The outlook for faster interest rate hikes was further boosted by upbeat US retail sales data posted yesterday. Sales rose 0.3 percent in April, matching the median forecast, after a 0.8 percent advance the previous month.
The results fuel expectations that consumer spending, one of the most crucial contributors to the US economy, is poised to rebound from its first-quarter weakness. A strong job market and higher take-home pay in the wake of tax reductions are buoying American purchasing power, compensating for the drag of higher fuel prices.
Bets that the Fed may raise rates three more times this year are on the increase, which in turn pushed the Dollar Index to its highest level since late December on Tuesday.

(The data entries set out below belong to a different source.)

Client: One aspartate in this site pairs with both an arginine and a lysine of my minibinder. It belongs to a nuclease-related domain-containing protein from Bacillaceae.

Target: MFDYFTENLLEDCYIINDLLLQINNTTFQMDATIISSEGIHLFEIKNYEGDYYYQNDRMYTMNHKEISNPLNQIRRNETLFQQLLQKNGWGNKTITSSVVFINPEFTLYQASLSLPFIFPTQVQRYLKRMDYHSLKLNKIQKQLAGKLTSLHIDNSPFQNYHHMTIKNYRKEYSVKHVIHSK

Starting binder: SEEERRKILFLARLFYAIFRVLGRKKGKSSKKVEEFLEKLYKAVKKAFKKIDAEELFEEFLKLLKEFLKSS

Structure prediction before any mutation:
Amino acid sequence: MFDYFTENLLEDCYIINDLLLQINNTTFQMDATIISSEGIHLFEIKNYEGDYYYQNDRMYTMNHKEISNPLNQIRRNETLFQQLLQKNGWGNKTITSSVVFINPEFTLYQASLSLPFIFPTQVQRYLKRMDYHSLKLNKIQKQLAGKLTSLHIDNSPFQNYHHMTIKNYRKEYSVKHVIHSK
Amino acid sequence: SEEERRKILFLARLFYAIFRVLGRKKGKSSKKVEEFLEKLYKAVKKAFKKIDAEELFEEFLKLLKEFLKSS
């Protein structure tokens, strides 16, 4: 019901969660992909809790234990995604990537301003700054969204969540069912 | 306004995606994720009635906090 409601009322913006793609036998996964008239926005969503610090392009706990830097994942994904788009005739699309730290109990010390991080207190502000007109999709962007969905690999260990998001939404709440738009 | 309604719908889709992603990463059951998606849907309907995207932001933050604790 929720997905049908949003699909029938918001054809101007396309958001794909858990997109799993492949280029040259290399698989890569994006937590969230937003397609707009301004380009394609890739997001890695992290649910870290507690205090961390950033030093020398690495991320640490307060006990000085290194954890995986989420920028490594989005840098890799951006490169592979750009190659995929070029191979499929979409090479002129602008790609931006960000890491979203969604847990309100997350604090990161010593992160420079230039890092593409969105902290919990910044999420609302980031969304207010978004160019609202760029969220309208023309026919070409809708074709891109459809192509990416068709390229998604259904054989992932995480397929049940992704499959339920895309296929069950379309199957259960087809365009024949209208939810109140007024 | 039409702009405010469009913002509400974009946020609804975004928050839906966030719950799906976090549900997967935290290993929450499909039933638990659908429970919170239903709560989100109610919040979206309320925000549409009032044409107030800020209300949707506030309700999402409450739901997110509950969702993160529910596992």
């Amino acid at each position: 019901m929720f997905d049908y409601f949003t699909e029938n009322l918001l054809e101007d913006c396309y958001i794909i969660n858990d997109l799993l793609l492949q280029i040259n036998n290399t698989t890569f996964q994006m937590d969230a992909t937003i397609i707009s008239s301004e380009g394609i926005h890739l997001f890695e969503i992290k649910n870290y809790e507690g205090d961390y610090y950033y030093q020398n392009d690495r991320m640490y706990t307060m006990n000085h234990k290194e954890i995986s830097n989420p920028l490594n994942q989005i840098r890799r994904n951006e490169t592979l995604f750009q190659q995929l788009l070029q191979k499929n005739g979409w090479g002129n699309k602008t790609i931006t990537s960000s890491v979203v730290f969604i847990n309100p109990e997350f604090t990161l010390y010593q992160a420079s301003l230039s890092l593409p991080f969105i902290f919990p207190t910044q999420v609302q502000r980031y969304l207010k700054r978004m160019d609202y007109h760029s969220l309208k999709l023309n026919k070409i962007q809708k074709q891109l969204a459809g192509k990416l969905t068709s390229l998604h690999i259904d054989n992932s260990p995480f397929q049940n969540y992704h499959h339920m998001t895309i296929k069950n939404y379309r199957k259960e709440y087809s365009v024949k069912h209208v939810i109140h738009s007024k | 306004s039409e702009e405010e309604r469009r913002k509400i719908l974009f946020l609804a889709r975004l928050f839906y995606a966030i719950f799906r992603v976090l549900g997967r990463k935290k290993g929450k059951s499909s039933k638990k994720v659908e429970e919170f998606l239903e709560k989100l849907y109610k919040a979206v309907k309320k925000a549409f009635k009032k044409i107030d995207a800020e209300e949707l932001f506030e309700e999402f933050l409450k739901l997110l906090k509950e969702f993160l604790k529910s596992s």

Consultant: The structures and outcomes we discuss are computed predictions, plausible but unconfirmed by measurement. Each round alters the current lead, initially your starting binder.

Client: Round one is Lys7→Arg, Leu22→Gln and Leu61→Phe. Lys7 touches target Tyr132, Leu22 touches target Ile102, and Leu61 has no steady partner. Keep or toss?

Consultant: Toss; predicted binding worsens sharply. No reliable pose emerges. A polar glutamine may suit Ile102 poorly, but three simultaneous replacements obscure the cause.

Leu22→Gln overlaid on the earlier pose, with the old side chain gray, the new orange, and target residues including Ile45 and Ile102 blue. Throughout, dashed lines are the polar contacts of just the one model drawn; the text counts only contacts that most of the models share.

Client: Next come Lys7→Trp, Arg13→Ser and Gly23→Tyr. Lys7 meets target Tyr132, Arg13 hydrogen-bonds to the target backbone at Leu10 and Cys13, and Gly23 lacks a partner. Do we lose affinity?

Elsewhere, Italian government bonds slumped as populist parties struggled to reach an agreement to form a new government, while notes from core European countries followed US yields higher.

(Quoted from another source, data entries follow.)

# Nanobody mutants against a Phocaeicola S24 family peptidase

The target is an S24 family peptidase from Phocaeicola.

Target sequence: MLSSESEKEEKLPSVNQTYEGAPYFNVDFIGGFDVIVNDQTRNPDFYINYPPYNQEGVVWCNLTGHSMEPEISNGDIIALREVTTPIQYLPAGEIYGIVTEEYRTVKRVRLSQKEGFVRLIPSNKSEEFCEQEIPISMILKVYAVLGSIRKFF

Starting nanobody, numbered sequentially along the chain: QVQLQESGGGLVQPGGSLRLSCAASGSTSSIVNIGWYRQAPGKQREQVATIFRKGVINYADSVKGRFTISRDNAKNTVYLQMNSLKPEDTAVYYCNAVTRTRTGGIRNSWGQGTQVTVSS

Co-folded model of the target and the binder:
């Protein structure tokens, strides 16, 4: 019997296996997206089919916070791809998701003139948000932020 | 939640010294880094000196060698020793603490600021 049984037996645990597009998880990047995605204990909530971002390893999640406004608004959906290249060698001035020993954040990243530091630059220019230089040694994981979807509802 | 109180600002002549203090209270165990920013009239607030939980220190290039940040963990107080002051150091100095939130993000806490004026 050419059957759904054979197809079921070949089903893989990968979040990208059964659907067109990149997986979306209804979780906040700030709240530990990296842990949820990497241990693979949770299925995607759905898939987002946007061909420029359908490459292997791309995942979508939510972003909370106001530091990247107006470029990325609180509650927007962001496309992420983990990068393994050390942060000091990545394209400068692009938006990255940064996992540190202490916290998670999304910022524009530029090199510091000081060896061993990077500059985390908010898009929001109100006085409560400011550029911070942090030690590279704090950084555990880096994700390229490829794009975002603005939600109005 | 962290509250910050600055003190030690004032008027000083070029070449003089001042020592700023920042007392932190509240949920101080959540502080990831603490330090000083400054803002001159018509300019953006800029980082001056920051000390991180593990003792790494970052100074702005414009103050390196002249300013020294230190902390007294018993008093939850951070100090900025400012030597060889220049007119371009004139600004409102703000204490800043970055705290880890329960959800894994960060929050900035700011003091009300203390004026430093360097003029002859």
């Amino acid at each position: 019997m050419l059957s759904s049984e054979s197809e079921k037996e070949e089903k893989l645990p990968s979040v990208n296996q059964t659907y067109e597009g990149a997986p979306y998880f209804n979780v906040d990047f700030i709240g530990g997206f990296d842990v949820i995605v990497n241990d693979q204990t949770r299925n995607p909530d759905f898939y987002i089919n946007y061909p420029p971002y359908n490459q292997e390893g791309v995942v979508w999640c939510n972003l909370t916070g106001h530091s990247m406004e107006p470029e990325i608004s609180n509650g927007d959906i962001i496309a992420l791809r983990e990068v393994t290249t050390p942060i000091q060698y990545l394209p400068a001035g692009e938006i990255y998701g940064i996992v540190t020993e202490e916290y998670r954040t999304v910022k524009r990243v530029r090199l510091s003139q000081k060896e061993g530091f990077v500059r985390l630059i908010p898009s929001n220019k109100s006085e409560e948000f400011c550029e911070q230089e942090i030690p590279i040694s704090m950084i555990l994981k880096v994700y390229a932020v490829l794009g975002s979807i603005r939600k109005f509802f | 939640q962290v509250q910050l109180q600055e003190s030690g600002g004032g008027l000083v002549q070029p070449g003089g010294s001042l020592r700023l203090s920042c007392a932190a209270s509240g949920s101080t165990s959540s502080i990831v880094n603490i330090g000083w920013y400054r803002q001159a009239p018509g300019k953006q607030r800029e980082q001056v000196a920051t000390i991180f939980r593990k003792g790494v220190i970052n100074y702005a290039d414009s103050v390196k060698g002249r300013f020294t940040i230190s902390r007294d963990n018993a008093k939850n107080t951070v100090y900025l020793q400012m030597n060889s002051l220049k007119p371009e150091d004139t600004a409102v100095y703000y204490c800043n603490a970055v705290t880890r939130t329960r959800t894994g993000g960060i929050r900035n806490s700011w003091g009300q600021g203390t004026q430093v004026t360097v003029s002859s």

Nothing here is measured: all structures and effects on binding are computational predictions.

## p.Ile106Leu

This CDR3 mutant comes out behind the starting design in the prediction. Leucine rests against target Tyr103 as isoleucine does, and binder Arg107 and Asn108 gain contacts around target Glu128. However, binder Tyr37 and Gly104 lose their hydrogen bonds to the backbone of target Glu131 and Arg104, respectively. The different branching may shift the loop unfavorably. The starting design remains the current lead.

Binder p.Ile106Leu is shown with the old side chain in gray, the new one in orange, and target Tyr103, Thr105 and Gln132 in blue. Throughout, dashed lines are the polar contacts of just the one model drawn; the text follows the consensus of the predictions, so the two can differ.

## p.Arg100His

In Emerging Markets, equities edged lower after dropping the most since March yesterday; currencies held on to declines after the biggest slide in a year. Emerging markets are on course to provide a downside breakout to a Descending Triangle Top, implying a double-digit correction, akin to the one in late January.
Oil whipsawed wildly yesterday, a result of all the geopolitics currently dominating the commodity market narrative. However, it has been trading within a second consecutive bullish Falling Flag since the beginning of the month, to follow the Ascending Triangle between late January and mid-April. An upside breakout of $72 would imply a $77 target. There are a number of fundamental reasons on the horizon that could boost oil prices as well.

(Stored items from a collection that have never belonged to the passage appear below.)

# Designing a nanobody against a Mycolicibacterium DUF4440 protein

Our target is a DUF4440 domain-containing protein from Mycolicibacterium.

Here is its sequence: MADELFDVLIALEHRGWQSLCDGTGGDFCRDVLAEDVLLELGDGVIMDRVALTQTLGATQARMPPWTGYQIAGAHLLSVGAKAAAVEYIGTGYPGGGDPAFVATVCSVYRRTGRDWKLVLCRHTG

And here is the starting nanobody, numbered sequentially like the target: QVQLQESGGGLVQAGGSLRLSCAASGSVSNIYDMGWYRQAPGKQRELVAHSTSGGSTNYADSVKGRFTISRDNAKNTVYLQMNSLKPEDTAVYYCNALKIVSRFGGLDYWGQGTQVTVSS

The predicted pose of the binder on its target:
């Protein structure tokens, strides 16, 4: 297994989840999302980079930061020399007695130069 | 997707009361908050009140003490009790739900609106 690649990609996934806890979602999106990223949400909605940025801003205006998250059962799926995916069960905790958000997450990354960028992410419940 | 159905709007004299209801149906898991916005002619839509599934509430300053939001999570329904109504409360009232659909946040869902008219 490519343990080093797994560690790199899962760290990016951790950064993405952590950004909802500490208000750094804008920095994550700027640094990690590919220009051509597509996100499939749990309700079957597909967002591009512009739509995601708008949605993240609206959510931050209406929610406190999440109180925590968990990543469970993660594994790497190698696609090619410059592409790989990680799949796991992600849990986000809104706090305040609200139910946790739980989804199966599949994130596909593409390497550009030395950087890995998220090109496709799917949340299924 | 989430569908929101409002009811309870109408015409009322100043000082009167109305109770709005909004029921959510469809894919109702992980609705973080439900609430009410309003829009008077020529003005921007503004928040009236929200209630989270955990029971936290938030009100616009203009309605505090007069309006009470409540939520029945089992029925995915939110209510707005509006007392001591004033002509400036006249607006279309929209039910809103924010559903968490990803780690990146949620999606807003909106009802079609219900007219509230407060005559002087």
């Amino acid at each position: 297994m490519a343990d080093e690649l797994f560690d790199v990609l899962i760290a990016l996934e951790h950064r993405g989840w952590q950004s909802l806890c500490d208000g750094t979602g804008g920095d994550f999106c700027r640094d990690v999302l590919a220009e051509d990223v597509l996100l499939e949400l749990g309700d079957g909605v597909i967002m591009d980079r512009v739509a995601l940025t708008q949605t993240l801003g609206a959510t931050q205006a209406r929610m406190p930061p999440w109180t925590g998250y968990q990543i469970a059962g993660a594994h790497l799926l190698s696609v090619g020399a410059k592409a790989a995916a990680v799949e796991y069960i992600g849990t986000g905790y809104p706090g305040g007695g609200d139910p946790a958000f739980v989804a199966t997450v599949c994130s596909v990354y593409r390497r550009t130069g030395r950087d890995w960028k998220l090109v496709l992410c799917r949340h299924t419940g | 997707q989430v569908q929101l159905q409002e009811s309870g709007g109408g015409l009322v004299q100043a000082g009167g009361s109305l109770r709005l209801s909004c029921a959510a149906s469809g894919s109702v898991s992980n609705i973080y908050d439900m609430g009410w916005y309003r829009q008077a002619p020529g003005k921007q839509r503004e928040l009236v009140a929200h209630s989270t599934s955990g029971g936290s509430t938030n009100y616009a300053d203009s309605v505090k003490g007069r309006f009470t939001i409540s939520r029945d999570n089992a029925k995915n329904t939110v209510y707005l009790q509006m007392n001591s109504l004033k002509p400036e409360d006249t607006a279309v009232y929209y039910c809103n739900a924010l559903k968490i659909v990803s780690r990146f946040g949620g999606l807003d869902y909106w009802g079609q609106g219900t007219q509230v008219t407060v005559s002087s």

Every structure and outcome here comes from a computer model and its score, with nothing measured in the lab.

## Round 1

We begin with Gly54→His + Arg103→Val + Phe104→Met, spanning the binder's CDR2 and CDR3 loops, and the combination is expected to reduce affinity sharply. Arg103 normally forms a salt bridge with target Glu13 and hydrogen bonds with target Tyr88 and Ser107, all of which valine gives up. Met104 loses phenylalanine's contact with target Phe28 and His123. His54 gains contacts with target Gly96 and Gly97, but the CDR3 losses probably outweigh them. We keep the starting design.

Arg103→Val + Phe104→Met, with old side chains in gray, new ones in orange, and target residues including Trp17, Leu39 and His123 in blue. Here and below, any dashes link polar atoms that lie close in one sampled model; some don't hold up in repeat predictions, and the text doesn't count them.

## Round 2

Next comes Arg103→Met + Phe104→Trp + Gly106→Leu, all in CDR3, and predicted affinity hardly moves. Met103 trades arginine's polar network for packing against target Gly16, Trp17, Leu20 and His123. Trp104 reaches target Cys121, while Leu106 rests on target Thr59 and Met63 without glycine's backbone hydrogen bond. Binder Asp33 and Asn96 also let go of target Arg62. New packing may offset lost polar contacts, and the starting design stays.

US industrial production is due on Wednesday.
Cisco (NASDAQ:CSCO) is due to report earnings on Wednesday after market close, for the fiscal quarter ending April. Consensus EPS is $0.59, after the company reported $0.54 EPS for the same quarter last year.
Walmart (NYSE:WMT) is set to release its results on Thursday, before market open, for the quarter ending April The EPS estimate is $1.13, after last year’s $1.00 for the same quarter. Here's the key metric to watch when they report.
Futures on the S&P 500 rose 0.1 percent
The STOXX Europe 600 Index is 0.1 percent higher, the highest tin almost 15 weeks on the largest gain in a week.
UK's FTSE 100 advanced 0.1 percent to the highest in almost four months.
Germany's DAX jumped 0.1 percent
The Dollar Index fell 0.15 percent, ending a two way, 0.85 percent advance
The euro rose less than 0.05 percent to $1.184
The pound remained flat at $1.3500, the strongest in almost 20 weeks.
The yen advanced 0.2 percent to 110.16 a dollar.
US 10-year Treasury yields fell one basis point to 3.06.
Germany’s 10-year yield slid by two basis points to 0.62 percent, the biggest fall in almost two weeks
Britain’s 10-year yield fell also by two basis points to 1.496.
Italy’s 10-year leaped by a whopping four basis points to 1.993 percent, hitting a two-month high.